Secara lebih luas, di beberapa kawasan Asia Pasifik, teknologi edge computing telah mendukung penangangan COVID-19. Hal ini termasuk solusi seperti pemantauan demam dan kesehatan, manajemen kepadatan kerumunan, pemantauan dan peringatan zona terlarang, serta pemantauan jarak sosial di mana jarak antara individu dipantau berdasarkan kekuatan sinyal Bluetooth.
Di sisi lainnya, volume penggunaan e-commerce pun meningkat di masa pandemi. Bayangkan jika di masa depan, untuk membeli pakaian misalnya, Anda memanfaatkan augmented reality (AR) berdasarkan pengukuran scan tubuh, sehingga Anda dapat memastikan kesesuaian pakaian yang Anda beli. Semua ini hanya dapat terjadi dengan pemanfaatan teknologi edge computing berbasis cloud.
Seiring dengan usaha kita untuk terus mengubah cara kerja, dan melihat proyeksi bagaimana konsumen di dunia pasca COVID-19 mengharapkan pengalaman digital baru, kita hanya dapat mengantisipasi bahwa IoT, AI, dan hal-hal otonom akan terus muncul lebih cepat daripada sebelumnya.

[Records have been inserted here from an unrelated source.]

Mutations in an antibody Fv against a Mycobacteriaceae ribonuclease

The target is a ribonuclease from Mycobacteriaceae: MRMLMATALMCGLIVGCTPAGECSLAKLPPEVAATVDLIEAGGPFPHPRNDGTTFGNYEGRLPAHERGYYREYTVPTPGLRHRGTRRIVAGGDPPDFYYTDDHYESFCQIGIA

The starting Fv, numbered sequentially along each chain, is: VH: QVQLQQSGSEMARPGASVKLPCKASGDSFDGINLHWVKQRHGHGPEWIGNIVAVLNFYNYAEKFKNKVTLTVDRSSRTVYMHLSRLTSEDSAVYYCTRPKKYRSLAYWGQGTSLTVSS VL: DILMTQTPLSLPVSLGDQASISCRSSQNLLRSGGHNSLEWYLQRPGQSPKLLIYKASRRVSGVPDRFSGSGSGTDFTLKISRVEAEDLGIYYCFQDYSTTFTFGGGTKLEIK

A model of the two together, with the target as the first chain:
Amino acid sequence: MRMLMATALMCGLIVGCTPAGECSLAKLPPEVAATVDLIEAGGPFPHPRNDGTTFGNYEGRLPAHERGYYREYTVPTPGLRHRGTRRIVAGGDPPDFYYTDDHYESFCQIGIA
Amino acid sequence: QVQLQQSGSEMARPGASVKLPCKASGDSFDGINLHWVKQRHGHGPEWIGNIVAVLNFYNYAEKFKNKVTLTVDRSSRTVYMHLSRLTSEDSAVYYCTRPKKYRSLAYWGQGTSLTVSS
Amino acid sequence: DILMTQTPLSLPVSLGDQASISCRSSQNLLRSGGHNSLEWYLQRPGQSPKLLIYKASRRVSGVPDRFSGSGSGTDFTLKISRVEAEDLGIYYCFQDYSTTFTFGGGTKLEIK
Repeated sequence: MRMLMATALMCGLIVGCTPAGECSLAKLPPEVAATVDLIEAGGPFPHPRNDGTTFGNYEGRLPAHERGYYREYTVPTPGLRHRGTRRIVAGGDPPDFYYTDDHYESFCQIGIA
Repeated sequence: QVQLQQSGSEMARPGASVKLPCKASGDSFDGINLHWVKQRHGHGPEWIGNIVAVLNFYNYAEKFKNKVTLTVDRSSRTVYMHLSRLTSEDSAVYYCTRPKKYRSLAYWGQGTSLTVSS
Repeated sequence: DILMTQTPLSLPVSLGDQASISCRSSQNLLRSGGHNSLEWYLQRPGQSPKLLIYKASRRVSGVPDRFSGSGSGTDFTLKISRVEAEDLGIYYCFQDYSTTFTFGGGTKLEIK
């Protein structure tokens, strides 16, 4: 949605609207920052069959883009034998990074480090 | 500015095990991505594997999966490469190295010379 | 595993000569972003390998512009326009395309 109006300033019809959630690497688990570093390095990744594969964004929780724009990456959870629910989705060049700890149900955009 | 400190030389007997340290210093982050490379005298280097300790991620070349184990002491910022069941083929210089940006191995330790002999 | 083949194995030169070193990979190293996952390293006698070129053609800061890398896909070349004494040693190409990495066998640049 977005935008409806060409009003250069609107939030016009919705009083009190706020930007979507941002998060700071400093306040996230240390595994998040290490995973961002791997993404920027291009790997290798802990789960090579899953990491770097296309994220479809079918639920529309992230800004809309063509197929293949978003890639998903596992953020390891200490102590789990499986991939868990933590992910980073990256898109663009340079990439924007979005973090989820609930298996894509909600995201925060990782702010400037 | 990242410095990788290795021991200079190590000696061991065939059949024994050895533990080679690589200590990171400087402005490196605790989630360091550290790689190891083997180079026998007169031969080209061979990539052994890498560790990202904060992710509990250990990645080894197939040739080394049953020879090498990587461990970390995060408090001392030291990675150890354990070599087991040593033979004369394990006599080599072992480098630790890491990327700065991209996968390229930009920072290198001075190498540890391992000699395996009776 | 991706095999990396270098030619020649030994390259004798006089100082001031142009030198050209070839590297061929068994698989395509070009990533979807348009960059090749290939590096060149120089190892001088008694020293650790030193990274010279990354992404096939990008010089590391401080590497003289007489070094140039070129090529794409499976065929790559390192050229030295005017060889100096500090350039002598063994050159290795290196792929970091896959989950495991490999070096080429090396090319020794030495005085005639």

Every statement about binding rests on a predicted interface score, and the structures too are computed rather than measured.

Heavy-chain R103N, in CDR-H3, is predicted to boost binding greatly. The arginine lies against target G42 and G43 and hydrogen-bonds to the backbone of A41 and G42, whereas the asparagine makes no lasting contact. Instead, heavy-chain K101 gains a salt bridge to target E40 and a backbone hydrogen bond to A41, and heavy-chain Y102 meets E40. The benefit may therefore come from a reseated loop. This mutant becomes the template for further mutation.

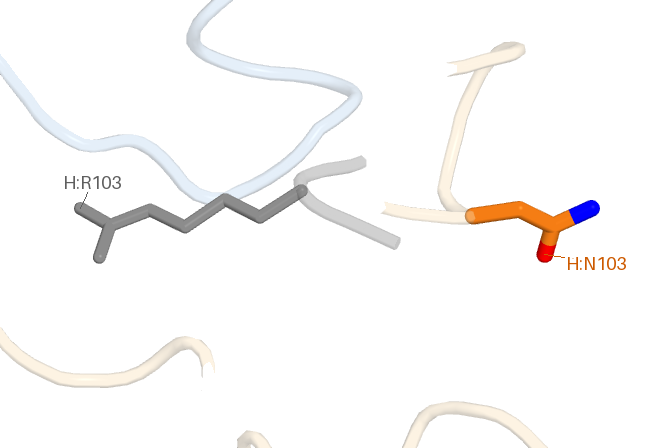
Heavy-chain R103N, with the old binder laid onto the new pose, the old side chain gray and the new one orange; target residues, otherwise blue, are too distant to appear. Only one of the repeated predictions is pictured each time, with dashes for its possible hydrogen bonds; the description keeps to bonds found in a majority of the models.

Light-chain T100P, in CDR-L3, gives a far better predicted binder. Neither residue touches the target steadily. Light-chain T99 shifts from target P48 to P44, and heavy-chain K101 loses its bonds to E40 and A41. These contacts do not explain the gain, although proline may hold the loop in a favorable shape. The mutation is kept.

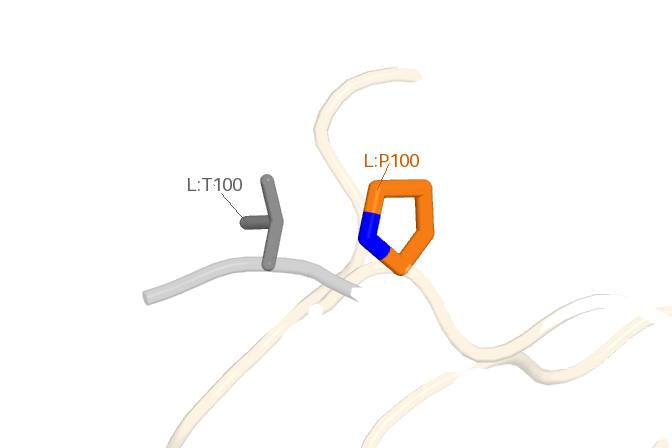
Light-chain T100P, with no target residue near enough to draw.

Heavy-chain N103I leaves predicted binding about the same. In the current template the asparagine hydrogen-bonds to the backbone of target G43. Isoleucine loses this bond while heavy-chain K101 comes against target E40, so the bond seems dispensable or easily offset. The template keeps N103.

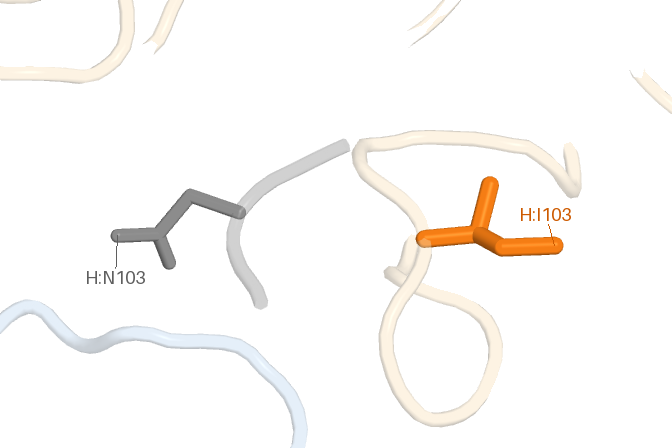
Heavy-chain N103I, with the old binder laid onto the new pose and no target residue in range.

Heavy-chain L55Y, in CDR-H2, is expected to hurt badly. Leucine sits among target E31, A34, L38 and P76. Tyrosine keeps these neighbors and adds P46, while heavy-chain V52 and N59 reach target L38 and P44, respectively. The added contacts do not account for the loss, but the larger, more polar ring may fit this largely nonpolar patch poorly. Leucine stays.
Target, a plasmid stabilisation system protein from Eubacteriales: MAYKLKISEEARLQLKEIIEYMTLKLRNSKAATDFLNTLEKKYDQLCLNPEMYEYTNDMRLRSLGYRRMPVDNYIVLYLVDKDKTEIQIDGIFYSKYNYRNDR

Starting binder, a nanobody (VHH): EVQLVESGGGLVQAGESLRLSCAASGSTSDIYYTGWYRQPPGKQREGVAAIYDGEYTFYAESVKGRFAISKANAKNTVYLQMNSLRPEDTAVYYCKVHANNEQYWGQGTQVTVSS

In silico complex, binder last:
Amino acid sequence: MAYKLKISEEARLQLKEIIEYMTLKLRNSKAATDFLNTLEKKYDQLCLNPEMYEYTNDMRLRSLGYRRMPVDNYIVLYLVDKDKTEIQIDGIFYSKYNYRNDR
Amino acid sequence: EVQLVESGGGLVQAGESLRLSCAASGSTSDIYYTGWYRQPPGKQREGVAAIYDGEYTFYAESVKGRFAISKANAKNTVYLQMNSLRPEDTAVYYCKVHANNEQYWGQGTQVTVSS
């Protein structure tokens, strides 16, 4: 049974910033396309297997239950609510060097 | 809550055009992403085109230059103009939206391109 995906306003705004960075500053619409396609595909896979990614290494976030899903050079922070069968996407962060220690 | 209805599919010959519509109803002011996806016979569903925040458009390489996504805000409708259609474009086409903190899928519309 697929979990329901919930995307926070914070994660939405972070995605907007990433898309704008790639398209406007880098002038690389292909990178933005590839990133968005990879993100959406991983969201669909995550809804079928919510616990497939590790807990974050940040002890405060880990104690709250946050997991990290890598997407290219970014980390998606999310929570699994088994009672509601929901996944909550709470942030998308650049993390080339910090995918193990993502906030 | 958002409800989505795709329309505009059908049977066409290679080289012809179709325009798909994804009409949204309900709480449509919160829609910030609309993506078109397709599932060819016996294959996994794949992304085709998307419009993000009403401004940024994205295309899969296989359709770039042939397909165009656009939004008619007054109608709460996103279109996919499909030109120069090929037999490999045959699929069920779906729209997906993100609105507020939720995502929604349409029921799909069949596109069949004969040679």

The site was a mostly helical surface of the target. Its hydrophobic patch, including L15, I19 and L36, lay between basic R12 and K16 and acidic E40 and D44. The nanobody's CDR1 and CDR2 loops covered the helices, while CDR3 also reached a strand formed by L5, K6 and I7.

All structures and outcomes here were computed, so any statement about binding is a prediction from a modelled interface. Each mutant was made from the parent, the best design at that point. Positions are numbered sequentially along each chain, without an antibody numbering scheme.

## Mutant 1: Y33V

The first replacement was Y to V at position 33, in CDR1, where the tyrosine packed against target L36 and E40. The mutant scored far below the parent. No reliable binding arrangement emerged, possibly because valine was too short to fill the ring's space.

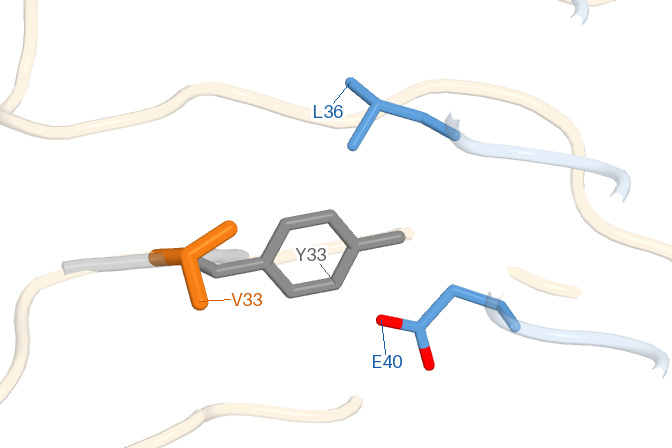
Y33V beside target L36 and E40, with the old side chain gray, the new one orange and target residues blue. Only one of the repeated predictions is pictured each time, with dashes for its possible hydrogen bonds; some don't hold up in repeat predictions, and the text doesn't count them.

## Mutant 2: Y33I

Dalam perjalanan menuju 'kenormalan baru', perusahaan perlu terus berjuang untuk memberikan keterlibatan dan nilai baru bagi karyawan dan pelanggannya.

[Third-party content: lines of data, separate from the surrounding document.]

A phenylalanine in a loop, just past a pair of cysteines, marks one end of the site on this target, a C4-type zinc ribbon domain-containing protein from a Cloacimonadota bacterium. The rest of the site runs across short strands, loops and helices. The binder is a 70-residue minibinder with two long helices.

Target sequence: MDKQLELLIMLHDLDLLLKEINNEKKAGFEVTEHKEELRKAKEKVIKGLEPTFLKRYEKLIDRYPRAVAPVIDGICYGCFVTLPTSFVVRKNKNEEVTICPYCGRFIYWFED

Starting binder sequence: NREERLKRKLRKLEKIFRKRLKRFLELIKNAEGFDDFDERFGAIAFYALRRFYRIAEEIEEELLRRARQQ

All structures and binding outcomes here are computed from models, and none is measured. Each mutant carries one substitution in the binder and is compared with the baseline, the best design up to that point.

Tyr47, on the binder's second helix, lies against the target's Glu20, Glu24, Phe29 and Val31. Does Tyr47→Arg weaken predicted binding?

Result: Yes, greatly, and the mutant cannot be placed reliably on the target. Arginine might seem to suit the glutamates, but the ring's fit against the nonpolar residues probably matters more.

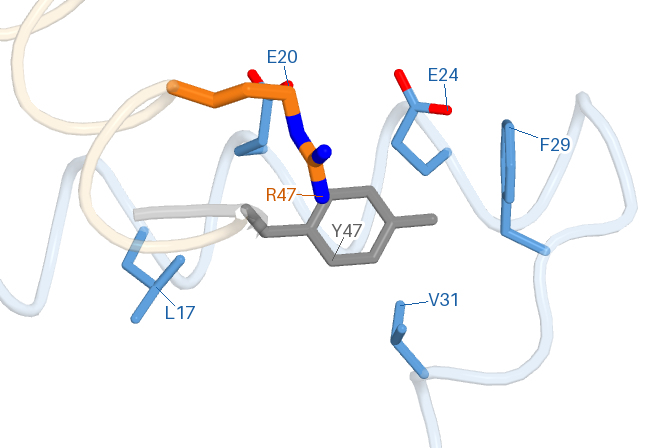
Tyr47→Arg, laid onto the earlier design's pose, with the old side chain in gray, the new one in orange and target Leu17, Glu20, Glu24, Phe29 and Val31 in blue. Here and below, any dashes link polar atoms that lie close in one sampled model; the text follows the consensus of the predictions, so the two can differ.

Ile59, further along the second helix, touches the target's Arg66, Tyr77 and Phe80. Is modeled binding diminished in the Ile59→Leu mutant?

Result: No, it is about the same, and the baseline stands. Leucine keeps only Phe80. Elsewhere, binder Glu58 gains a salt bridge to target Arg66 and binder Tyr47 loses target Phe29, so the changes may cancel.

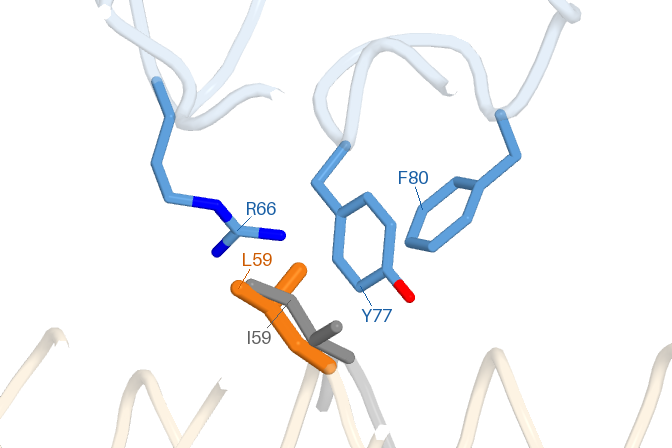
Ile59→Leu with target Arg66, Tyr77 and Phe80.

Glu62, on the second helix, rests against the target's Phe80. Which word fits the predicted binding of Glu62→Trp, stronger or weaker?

Komputasi pada sumber untuk menandai gelombang inovasi berikutnya
Bahkan sebelum pandemi, GSMA's Mobile Economy report menunjukkan bahwa teknologi 5G diharapkan memberikan kontribusi sebesar USD 2,2 triliun untuk ekonomi global dalam 15 tahun ke depan. Pertumbuhan ini tentunya akan mendatangkan permintaan yang signifikan untuk edge dan hybrid multi-cloud computing yang memungkinkan perusahaan memproses data secara efektif pada sumbernya dan secara real-time.
Hasil penelitian menunjukkan tingkat pertumbuhan tahunan gabungan (CAGR) sebesar 21% untuk edge computing di Asia Pasifik antara 2019 dan 2024 akan mencapai USD 5,8 miliar pada tahun 2024; menjadikan kawasan ini sebagai pasar teknologi edge computing terbesar kedua setelah Amerika Utara. Dengan teknologi edge computing, kedekatan data dengan sumbernya dapat memberikan manfaat bisnis yang menjanjikan: insight dan waktu respon yang lebih cepat, serta ketersediaan bandwidth yang lebih baik.
Kemampuan jaringan dan komputasi saat ini menjadi sangat vital untuk mendukung inovasi teknologi. Meskipun Indonesia saat ini masih dalam proses mewujudkan potensi 5G dan edge computing, teknologi ini akan menciptakan peluang yang belum pernah ada sebelumnya bagi perusahaan, baik sekarang dan di masa depan.